I love collaborative work! We have well-documented research studies that indicate an interprofessional approach to pediatric feeding disorder is the most effective. I have never worked with children with feeding difficulties just in my own “OT silo”; I learned early on that a team approach was imperative. Much of my learning about pediatric feeding disorder has come from working and problem solving with other professionals. I have to admit, the role of “research pillar chair” sounded daunting, so I was very excited that Feeding Matters created a “chair elect” role as a way to learn and receive mentorship. I am a firm believer in mentoring relationships and I know I can learn so much from working alongside Hayley. Research often includes multiple disciplines or professionals. Research with families and all four domains of PFD represented is key when working with children and families. In my OT career, I have worked alongside nurses, nutritionists and dieticians, speech language pathologists, physicians, and neonatologists to name a few, and partnerships bring about the best outcomes.
The PFD Alliance is comprised of four pillars: research, advocacy, education, and family support. The research pillar seeks to advance research in the field of PFD. Can you tell us about research project that you were particularly proud of?

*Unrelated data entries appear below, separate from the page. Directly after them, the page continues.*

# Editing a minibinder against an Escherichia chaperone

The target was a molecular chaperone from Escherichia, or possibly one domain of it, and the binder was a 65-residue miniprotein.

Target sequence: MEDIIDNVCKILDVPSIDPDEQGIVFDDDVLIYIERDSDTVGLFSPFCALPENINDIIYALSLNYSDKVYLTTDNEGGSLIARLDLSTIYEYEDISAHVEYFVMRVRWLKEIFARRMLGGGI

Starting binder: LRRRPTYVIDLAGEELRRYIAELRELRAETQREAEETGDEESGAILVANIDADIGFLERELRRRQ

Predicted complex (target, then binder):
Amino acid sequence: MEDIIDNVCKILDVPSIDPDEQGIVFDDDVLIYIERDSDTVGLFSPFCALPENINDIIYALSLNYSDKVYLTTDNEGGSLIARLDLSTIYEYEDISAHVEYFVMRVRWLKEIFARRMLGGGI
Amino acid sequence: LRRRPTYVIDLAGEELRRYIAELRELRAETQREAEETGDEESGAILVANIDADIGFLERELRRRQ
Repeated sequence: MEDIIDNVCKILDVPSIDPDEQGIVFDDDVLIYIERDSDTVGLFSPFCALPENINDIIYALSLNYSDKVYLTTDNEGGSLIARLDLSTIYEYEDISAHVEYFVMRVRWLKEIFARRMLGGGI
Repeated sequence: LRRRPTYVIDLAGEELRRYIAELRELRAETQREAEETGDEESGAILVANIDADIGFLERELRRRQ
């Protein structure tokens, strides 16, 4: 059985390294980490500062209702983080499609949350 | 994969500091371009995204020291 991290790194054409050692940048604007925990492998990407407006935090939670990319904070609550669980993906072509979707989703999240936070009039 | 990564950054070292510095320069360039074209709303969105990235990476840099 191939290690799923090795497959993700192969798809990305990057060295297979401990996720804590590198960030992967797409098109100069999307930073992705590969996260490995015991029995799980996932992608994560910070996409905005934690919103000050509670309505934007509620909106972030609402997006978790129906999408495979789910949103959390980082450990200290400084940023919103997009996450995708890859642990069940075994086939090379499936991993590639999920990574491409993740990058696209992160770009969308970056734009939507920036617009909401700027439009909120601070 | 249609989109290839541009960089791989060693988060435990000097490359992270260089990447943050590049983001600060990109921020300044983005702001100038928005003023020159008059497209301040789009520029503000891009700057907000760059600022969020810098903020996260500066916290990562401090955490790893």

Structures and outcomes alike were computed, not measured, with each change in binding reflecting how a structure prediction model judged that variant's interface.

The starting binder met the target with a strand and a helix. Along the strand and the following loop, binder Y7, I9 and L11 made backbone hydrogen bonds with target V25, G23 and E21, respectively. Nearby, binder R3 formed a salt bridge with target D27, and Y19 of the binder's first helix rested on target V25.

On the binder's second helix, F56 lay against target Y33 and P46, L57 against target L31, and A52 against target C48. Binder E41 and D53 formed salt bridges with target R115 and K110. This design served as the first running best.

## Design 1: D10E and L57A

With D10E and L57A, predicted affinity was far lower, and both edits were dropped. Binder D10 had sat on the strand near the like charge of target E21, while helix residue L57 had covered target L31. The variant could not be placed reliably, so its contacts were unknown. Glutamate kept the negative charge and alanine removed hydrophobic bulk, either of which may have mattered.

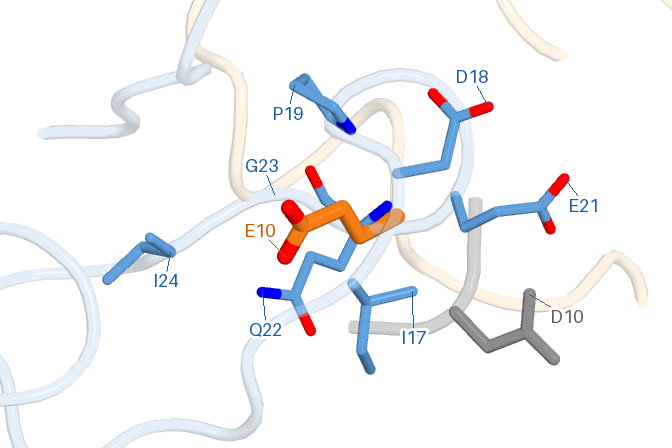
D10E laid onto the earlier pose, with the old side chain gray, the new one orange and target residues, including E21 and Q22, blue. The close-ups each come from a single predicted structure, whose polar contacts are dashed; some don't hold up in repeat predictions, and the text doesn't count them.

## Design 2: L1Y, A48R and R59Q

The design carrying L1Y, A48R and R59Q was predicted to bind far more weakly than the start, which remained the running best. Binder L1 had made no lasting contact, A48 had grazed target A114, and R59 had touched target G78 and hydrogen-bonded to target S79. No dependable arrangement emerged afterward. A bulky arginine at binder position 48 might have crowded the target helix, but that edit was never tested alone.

I have always been concerned about not only how we are assessing children with pediatric feeding disorder, but “what” tools are used to gather information to inform our treatment planning. I can say that most of my knowledge about assessing factors related to feeding difficulties came after OT school and included years of continuing education, mentorship, and self-study. When the new proposed definition of pediatric feeding disorder was published, I was so excited to see how it included all domains! When the research pillar of Feeding Matters announced its small research grant, I jumped on the idea of looking at what current assessment tools feeding therapists used and how they aligned with the four factor areas. Together with my colleague, Dr. Kate Barlow, we designed and carried out a small mixed methods pilot study that looked at this question. We presented our results at the 8th Annual International Pediatric Feeding Disorder Conference this past April and we are presenting this topic at the ASHA conference coming up in November in Washington, DC. We also have a manuscript in the works that we plan to submit to a peer-reviewed journal. It is our hope that we can build on this small study to influence how assessment of pediatric feeding disorder is addressed in Occupational Therapy and Speech Language Pathology programs, and develop a more comprehensive assessment tool for feeding therapists.
We asked several questions about your professional life. Please share something about yourself that we find surprising, or we might not know.
I have been married for 29 ½ years and have 5 grown children, the oldest of which recently got married this past May-to a new OT grad none-the-less! We are “new” empty nesters and our wild purchase was a Vespa that we now use to tool around the countryside! I also love horses and own a Quarab (quarter horse/arab mix) mare named Sunny.
I love to travel and experience new cultures and was introduced to international work around feeding and nutrition for children living without families through SPOON Foundation (Supporting Overseas Orphan Nutrition). I volunteer with this NGO as a feeding technical expert and helped develop an assessment tool that looks at caregiver feeding practices and provides solutions for positioning, cup and spoon use, food textures, and responsive feeding practices for caregivers who feed children with disabilities in orphanages. Last year I received copyright on this feeding assessment tool and hope to do more research on its efficacy and usability. I had the privilege of presenting this work in Russia two years ago. Although COVID has paused this project, I look forward to continuing this work and contributing to the Feeding Matters research agenda as well.